Highly efficient and mild electrochemical degradation of bentazon by nano-diamond doped PbO2 anode with reduced Ti nanotube as the interlayer

Abstract Anodic oxidation based on PbO2 anode has been demonstrated as the feasible approach for the decontamination of organic pollutants; however, the performance of this process is hindered by its ordinary electrochemical activity and relatively low stability. In this study, we fabricated an efficient Ti/TiO2-RNTs/Sb-SnO2/PbO2-ND electrode with electrochemically reduced TiO2 nanotubes as the interlayer and nano-diamond as the dopant. As compared with other electrodes, the constructed Ti/TiO2-RNTs/Sb-SnO2/PbO2-ND exhibited higher oxygen evolution overpotential, larger active area and less charge transfer resistance.
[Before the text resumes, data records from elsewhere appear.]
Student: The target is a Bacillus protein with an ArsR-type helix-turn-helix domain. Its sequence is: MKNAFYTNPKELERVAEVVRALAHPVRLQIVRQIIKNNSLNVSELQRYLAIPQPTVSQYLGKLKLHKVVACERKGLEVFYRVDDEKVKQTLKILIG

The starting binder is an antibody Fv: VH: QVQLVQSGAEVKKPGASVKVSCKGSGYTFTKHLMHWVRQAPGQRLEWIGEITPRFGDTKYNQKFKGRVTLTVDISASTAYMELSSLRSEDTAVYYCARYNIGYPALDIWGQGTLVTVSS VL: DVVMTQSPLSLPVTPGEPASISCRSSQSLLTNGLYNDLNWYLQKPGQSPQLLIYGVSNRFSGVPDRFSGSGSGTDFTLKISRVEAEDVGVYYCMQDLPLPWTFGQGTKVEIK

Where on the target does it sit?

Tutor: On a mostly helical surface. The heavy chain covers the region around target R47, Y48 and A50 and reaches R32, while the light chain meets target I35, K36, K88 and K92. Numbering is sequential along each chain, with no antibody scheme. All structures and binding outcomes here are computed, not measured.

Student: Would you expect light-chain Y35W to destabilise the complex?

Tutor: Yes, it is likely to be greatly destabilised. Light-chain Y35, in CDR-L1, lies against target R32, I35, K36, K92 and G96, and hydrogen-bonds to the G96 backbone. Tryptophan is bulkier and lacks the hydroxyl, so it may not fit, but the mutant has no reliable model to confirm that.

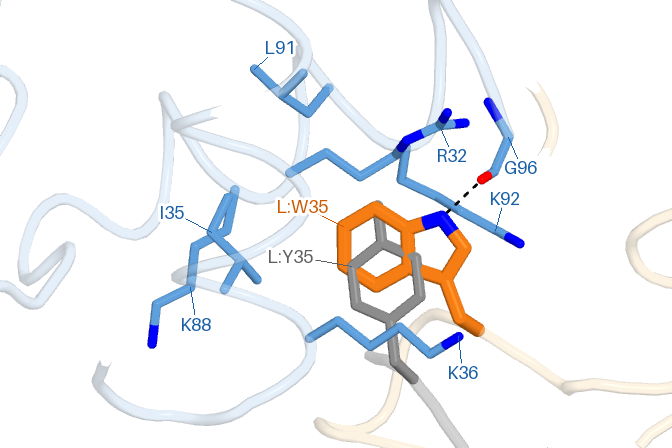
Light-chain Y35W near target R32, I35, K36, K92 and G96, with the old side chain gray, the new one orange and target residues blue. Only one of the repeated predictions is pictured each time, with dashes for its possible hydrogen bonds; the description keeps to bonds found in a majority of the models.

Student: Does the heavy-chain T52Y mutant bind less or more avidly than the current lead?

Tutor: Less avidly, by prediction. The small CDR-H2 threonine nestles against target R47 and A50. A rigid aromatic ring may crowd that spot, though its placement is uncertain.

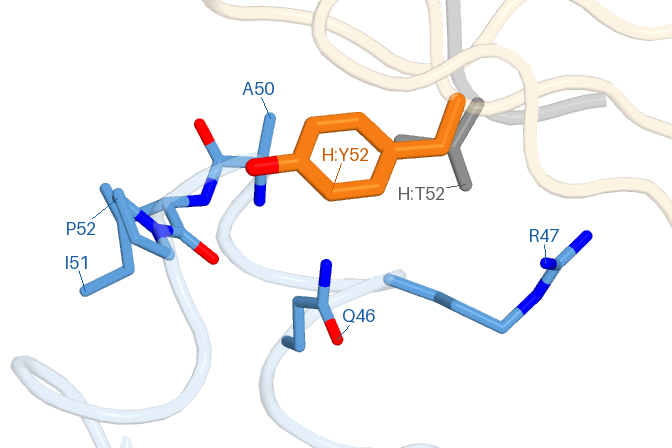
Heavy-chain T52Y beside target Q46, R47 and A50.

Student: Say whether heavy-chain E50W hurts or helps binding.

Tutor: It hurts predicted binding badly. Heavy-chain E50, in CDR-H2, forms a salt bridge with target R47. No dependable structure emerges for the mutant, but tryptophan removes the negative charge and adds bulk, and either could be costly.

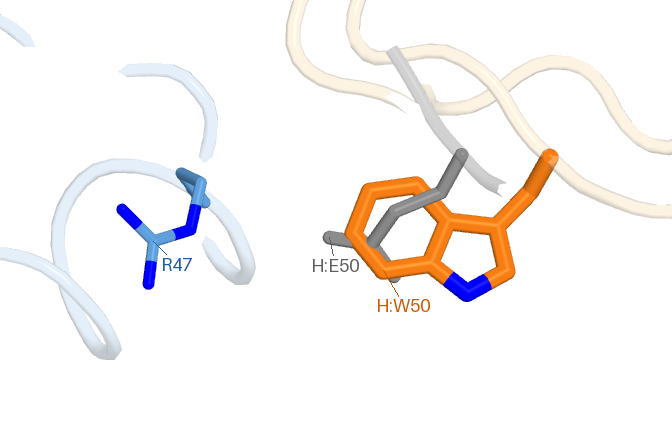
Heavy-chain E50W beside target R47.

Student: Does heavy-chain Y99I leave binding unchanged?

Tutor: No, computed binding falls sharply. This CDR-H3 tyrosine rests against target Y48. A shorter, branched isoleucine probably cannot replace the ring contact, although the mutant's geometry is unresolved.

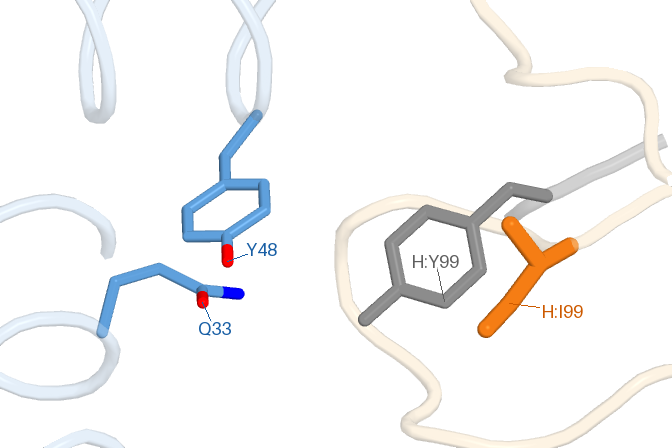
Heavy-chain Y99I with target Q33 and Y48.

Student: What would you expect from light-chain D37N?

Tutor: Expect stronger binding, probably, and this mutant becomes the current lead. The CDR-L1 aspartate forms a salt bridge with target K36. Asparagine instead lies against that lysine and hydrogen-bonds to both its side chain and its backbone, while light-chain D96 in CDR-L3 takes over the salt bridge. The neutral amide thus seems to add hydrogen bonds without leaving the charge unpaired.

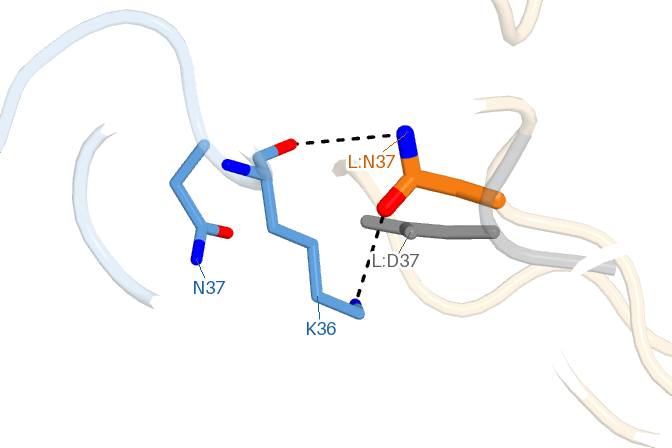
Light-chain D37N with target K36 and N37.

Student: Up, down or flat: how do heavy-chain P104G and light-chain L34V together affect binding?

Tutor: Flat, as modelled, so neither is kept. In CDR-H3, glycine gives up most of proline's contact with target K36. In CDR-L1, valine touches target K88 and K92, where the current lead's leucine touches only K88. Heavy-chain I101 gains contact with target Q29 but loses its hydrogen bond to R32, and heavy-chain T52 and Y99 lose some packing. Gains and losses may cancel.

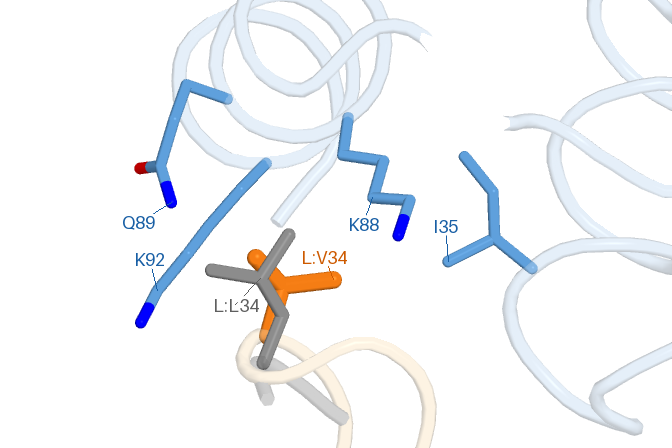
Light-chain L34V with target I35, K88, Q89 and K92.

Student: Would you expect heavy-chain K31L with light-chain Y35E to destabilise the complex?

Thus, the average current efficiency of 30% could be attained at 120 min with TiO2-NTs/Sb-SnO2/PbO2, which was 1.5 times higher in comparison with the typical Ti/Sb-SnO2/PbO2 electrode. It was found that the removal efficiency of COD could be increased from 49% to 69% after 120 min treatment in the presence of 10 mM Cl−1 in the electrolyte. After 6 h of electrolysis, 74% of TOC was removed and 31% and 22% of initial N was transformed into NH4+ and NO3- ions, respectively. And oxalic acid, glyoxylic acid, malonic acid and acetic acid were identified quantitatively as the intermediate products. Finally, it was estimated that the accelerated service life of Ti/TiO2-RNTs/Sb-SnO2/PbO2-ND electrode was approximately three times of Ti/Sb-SnO2/PbO2 electrode. Generally, this study is of great interest for the engineering community to design an efficient electrode material for the wastewater treatment.